Now let’s delve into some more wishful thinking – the Season 3! There has been no evidence of active production going on under Netflix’s hood not even an official confirmation about the fate of the show. What is evident is that Netflix has put the ball on Ansari’s court. Netflix’s own Cindy Holland has said that they would very much like to have a third season of Master of None provided Ansari is ready for it. As far as Aziz Ansari is concerned, the thoughts are still up in the air for him and he is yet to decide something concrete. However, what puts the show’s future in a tricky position is a recent sexual misconduct allegation against Ansari. Maybe because nothing substantial has been proven against him, Netflix’s stern stance against sexual misconduct contradicts their statements.

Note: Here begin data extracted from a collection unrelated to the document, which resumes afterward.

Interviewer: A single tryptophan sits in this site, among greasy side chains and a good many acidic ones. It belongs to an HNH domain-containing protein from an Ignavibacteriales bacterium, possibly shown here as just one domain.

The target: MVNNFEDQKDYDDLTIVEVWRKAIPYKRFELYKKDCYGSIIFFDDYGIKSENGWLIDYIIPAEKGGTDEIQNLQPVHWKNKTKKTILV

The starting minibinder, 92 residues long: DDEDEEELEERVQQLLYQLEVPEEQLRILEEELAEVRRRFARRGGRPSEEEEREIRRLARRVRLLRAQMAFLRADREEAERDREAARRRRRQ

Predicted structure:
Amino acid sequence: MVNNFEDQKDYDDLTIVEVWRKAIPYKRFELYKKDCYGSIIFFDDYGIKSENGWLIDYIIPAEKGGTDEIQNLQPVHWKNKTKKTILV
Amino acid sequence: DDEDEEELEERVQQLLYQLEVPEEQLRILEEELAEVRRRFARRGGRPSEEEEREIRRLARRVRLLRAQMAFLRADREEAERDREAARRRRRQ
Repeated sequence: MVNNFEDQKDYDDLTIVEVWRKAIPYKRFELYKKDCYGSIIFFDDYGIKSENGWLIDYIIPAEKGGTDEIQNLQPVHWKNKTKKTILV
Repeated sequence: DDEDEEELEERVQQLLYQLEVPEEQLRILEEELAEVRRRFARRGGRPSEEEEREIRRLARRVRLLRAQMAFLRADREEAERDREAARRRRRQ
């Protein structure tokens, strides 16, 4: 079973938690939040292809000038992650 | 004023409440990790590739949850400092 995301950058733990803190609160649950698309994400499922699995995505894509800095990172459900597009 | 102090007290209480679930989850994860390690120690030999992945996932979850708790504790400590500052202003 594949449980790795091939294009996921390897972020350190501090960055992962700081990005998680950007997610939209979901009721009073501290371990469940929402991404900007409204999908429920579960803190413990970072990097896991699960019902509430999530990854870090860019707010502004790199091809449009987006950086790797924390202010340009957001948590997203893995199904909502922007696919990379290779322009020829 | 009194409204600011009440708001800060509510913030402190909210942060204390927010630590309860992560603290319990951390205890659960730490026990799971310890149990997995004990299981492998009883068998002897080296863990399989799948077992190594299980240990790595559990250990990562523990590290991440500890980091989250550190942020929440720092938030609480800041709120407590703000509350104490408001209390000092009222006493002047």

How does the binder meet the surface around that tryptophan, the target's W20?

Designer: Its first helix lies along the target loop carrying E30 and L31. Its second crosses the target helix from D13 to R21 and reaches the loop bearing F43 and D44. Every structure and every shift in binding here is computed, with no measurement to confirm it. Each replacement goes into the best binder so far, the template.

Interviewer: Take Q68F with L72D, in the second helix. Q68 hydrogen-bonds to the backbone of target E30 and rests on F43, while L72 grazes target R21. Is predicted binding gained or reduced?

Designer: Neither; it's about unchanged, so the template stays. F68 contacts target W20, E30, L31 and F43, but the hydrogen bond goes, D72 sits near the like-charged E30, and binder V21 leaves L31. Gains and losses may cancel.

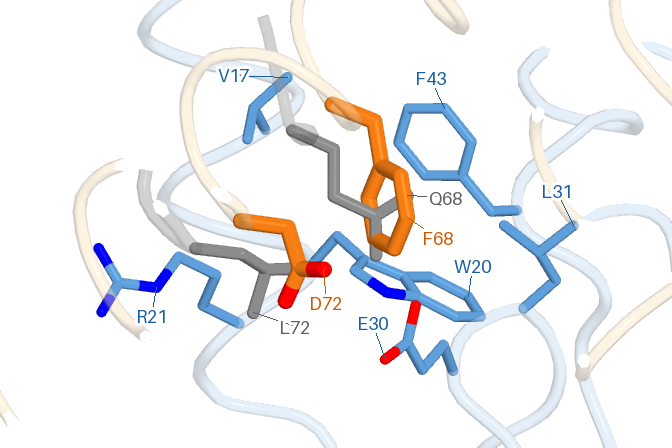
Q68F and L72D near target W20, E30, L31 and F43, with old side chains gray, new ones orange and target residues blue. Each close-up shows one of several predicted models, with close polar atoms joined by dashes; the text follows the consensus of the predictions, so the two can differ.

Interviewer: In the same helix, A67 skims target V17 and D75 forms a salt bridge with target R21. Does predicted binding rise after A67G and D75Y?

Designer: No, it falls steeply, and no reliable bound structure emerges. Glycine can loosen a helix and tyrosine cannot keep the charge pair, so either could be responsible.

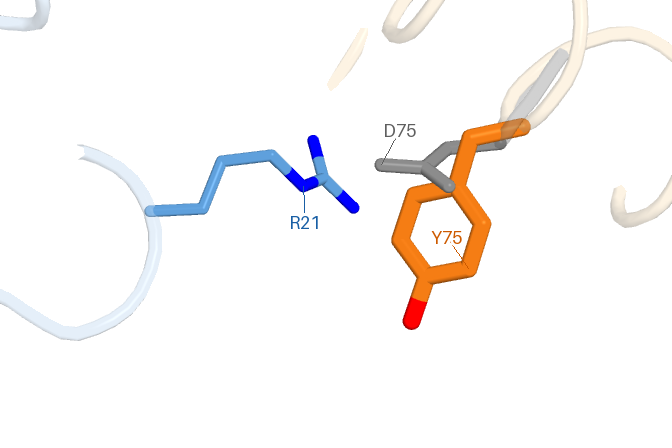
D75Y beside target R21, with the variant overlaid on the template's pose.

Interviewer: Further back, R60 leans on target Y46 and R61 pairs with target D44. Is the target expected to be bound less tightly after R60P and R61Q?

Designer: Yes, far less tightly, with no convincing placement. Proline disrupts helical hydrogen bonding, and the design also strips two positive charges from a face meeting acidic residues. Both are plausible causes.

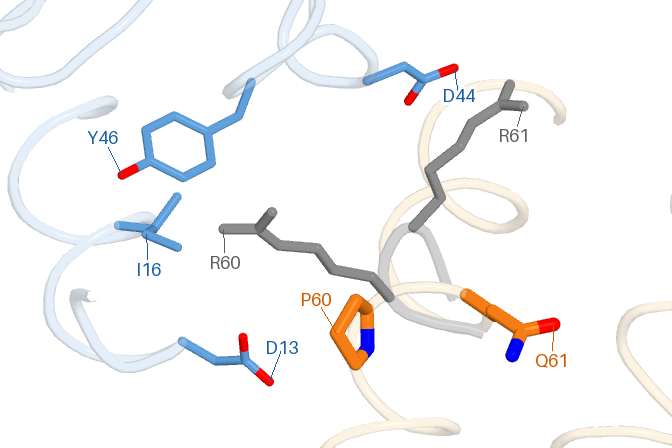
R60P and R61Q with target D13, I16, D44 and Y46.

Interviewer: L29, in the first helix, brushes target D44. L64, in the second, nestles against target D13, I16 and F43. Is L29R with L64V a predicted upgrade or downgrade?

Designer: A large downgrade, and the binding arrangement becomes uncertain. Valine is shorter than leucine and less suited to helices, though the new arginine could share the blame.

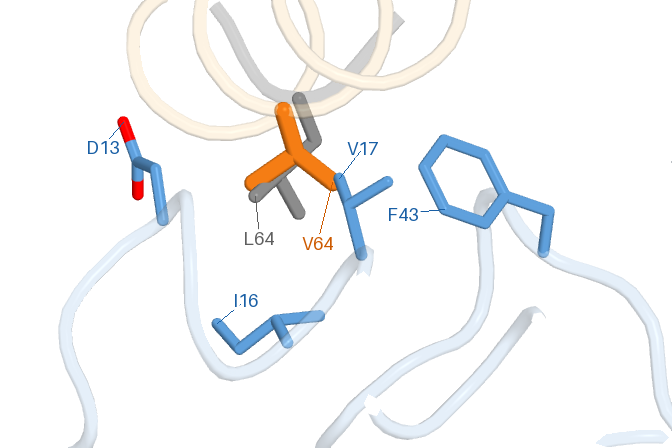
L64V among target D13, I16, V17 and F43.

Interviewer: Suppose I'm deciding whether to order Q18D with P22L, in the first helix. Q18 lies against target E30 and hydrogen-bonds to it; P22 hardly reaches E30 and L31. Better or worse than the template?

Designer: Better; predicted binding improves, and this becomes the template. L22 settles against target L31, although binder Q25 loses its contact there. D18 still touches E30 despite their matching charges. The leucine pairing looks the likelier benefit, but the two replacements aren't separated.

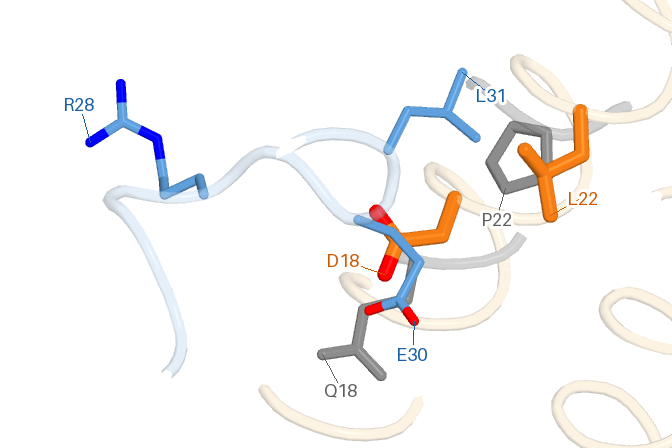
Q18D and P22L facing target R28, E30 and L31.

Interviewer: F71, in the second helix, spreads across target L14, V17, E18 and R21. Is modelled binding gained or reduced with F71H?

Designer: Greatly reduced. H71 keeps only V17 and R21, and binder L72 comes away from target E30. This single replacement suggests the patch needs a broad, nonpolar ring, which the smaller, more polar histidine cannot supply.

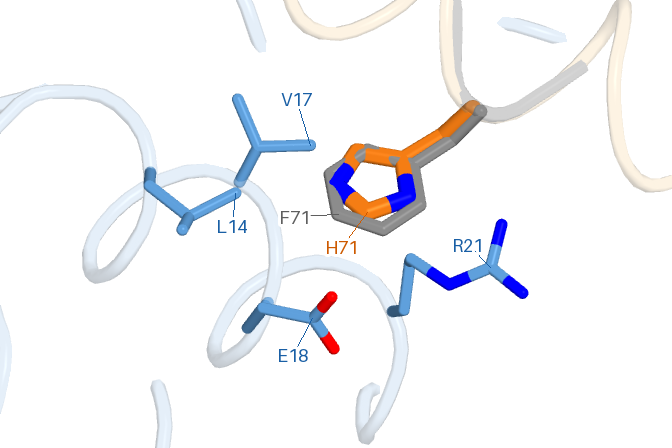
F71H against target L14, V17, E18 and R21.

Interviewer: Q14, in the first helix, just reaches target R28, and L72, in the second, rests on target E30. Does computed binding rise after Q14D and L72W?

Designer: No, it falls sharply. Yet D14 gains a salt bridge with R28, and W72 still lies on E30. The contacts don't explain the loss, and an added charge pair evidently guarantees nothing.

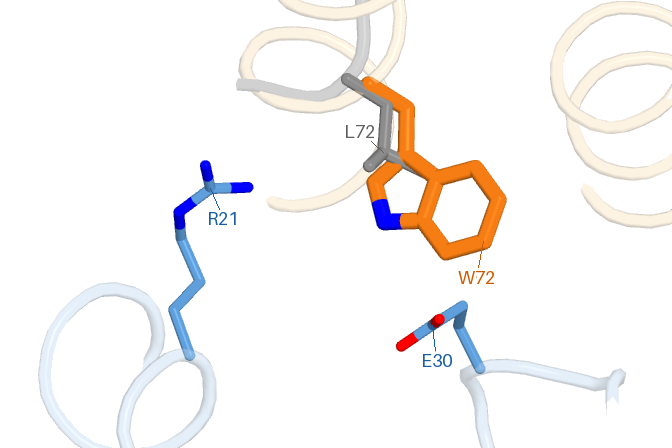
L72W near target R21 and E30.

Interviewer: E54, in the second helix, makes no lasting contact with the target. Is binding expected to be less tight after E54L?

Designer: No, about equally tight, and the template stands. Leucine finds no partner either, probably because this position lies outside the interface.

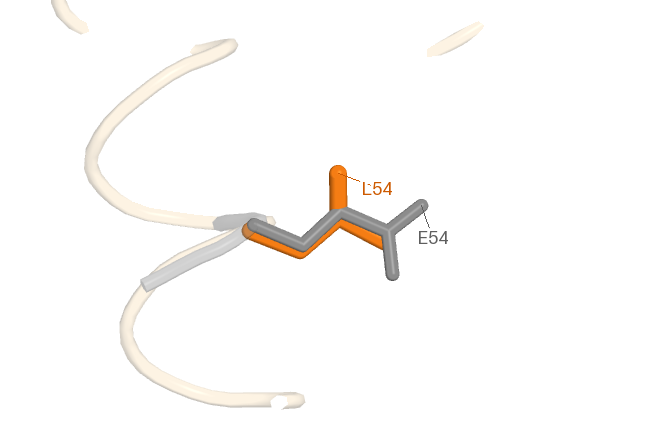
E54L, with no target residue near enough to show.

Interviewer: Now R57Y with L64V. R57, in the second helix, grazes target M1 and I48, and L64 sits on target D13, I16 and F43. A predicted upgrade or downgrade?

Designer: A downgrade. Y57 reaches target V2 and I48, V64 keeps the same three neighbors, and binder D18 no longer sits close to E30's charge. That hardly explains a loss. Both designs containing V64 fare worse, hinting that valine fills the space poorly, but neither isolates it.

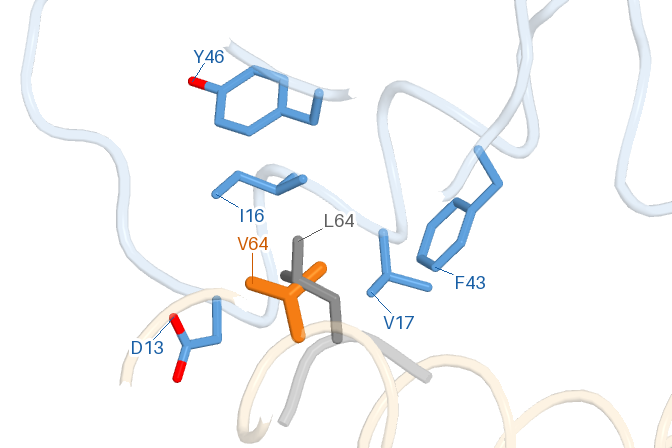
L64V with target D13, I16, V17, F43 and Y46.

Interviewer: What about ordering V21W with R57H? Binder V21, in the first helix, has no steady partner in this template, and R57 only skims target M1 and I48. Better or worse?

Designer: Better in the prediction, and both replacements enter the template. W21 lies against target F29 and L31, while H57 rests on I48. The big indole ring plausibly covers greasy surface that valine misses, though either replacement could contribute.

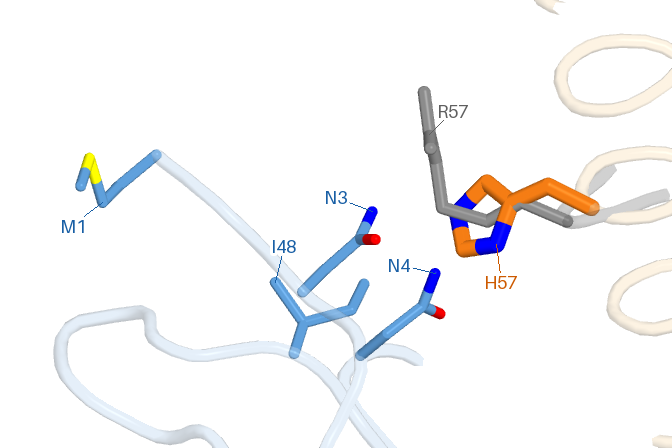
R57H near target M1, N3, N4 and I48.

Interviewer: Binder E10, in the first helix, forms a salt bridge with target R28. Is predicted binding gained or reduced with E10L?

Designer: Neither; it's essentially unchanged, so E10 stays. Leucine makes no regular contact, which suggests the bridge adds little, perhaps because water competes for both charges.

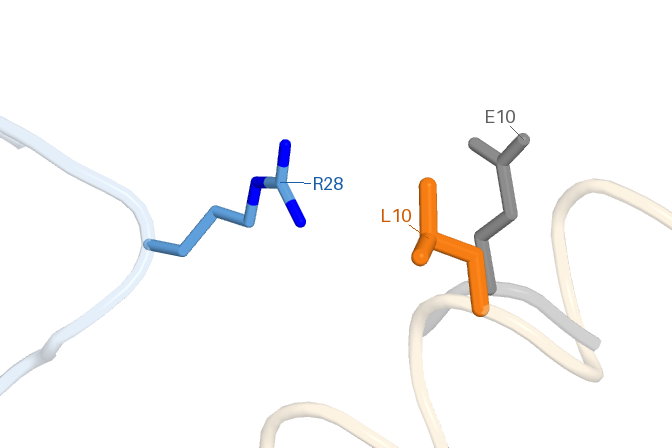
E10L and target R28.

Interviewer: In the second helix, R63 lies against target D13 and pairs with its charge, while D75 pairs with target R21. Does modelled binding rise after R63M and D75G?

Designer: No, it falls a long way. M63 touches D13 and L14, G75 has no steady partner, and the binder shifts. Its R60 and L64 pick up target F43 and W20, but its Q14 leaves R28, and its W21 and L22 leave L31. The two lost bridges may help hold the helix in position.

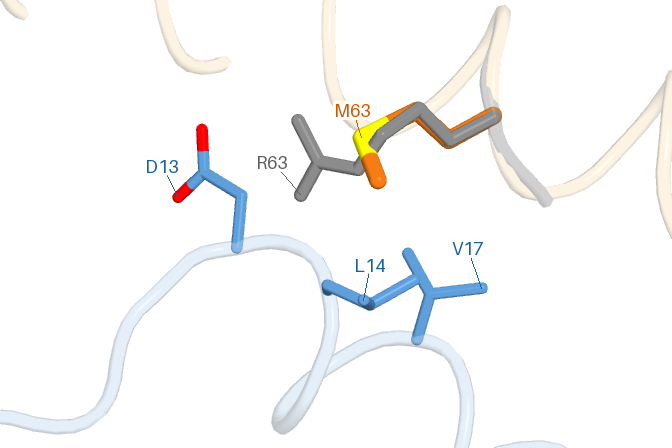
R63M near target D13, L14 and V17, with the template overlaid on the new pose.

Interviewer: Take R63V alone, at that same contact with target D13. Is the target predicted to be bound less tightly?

If the third season indeed happens we would finally have our answers about the ambiguous ending of season 2. What does Francesca decide? Will she leave Pino and come back to Dev? What about her son? What about her family in Italy? Isn’t it too abrupt for someone to uproot her whole existence and travel to a different continent just for the sake of uncertain love? What will Dev do if Francesca decides to stay? Will he more be faithful and have understandings about her? Will he make this work for someone who has left everything just to be with him? Or will these humongous expectations push Dev over the edge? More importantly, given it is the most likely scenario, what will Dev do if Francesca doesn’t show up in front of his doorstep? Should he make one last try and head for the airport? If not how will this affect his emotional life? Will his beliefs in romantic love and the existence of ‘one special person’ perish ? Right now, it is quite thin air to base assumptions on. But given the first season’s ending’s shock value, we can fairly expect that if the third season indeed happens, it would start off on a note vastly different from audience’s wishes and expectations.
Practically speaking, given the uncertainty around the show even if its production gets underway, we will have to wait for a long time for the premiere of the Third Season’s pilot episode. We will know what actually happened only when Aziz Ansari decides to comes back with the third season — or rather is allowed to do so. Until then binge watch Master of None again and ready to laugh and cry simultaneously.